Recently, I have come to see a whole new functionality in my invaluable new kitchen companion: the preservation of homemade cheese at its peak of perfection.
It started with some tasty and highly-successful new creations of my own devising, two Alpine numbers inspired by the Vacha Toscano developed by Jim Wallace, my mentor in all things curd-related. When we sliced into the first of the cheeses at the weekend, we were gratified by its mild, grassy taste and slight tang - reminiscent of a young Gruyere, with the same springy texture and wholesome buttercup hue. The problem was that I didn't want the second specimen to get any funkier with further aging, but (people's schedules being what they are) was unable at that precise moment to recruit sufficient numbers of victims to consume it all. What to do, what to do?

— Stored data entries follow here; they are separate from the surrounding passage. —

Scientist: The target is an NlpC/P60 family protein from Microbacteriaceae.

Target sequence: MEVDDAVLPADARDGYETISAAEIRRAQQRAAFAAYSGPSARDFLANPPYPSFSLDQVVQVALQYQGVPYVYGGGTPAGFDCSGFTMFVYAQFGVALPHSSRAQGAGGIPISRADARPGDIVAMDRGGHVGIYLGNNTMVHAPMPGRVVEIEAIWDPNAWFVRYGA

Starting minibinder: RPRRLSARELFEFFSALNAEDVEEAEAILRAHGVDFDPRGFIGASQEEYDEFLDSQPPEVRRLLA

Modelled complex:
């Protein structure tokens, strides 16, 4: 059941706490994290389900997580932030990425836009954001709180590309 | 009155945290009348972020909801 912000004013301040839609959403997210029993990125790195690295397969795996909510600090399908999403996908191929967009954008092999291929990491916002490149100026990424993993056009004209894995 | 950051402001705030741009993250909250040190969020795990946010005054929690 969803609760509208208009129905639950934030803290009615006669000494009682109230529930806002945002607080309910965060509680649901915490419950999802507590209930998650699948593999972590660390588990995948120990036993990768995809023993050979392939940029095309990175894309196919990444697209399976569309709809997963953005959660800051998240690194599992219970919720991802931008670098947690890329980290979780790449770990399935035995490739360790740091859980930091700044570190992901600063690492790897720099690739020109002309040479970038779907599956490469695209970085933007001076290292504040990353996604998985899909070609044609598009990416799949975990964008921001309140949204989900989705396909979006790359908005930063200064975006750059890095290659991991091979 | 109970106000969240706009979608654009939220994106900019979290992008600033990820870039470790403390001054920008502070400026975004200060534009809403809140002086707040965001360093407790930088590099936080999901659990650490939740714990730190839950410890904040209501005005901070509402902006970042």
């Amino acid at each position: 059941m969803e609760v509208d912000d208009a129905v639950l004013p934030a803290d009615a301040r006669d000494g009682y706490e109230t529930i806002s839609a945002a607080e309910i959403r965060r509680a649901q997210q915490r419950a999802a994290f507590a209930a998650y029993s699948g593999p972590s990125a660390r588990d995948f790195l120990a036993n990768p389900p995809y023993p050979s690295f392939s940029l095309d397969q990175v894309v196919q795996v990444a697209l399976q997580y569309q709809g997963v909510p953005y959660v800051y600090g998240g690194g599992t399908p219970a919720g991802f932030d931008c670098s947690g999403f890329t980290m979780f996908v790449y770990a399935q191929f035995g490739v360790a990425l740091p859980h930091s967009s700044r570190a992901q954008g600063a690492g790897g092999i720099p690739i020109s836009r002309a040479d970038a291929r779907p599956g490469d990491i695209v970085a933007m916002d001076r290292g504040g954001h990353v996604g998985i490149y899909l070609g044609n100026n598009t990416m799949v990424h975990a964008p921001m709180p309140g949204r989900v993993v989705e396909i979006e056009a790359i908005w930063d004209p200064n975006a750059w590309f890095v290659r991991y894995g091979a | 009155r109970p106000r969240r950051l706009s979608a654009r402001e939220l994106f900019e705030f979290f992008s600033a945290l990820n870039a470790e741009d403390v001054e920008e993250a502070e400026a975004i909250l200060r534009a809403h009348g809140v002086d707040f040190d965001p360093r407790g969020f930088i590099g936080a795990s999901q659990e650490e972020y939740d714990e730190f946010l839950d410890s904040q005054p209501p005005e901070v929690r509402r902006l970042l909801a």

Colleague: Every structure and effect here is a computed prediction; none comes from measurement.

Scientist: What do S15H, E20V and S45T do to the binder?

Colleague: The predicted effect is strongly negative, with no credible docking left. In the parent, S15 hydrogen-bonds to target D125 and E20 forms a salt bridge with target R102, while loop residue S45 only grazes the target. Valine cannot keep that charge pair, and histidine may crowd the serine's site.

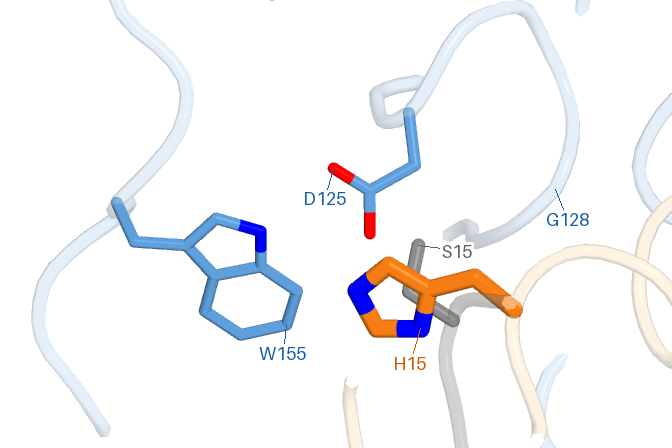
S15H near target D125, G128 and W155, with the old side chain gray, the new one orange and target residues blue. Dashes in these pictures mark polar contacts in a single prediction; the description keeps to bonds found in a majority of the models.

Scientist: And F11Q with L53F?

Salvation was at hand, provided by my cunning culinary contrivance. It was the work of a moment to pop the cheese between two sheets of food-safe plastic; heat-seal one end; suck all the air out with a roar of machinery and a gassy exhalation like a deflating balloon; heat-seal the other end and - hey presto - cheese that can sit forever and forever unto Doomsday, the little bugs starved of air and unable to do unwanted damage. My Alpine Kleine was subsequently moved back into the cave until a suitable tasting can be organized.
Emboldened by our success, we also dared cut into the cheddar that I had made back in April and was saving for Christmas. Can you imagine the disappointment if we'd first sampled the cheese publicly at a gala holiday bash, only to find out it was dreadful-tasting, foul-smelling, or moldy? No fear - we sliced the thankfully-triumphant cheese into four pieces, ate/gave away three of them, and vacuumed the final quarter for eventual Yuletide enjoyment. I know I could have rewaxed the last bit (a procedure that would have allowed the cheese to continue aging), but it's so much more fun to play with my splendiferous new gadget.
I can't vacuum seal all my cheese, of course. My soft and mold-ripened wonders (so many coming into their own now, the darling things!) will have to be eaten quickly and on their schedules, not mine. My whole waxed and brined truckles are safe just the way they are - until I start to dissect them, that is. Then, they will require the Full Mechanical Treatment.
I don't mind. They'll be mightily enjoyable even if they've got no atmosphere.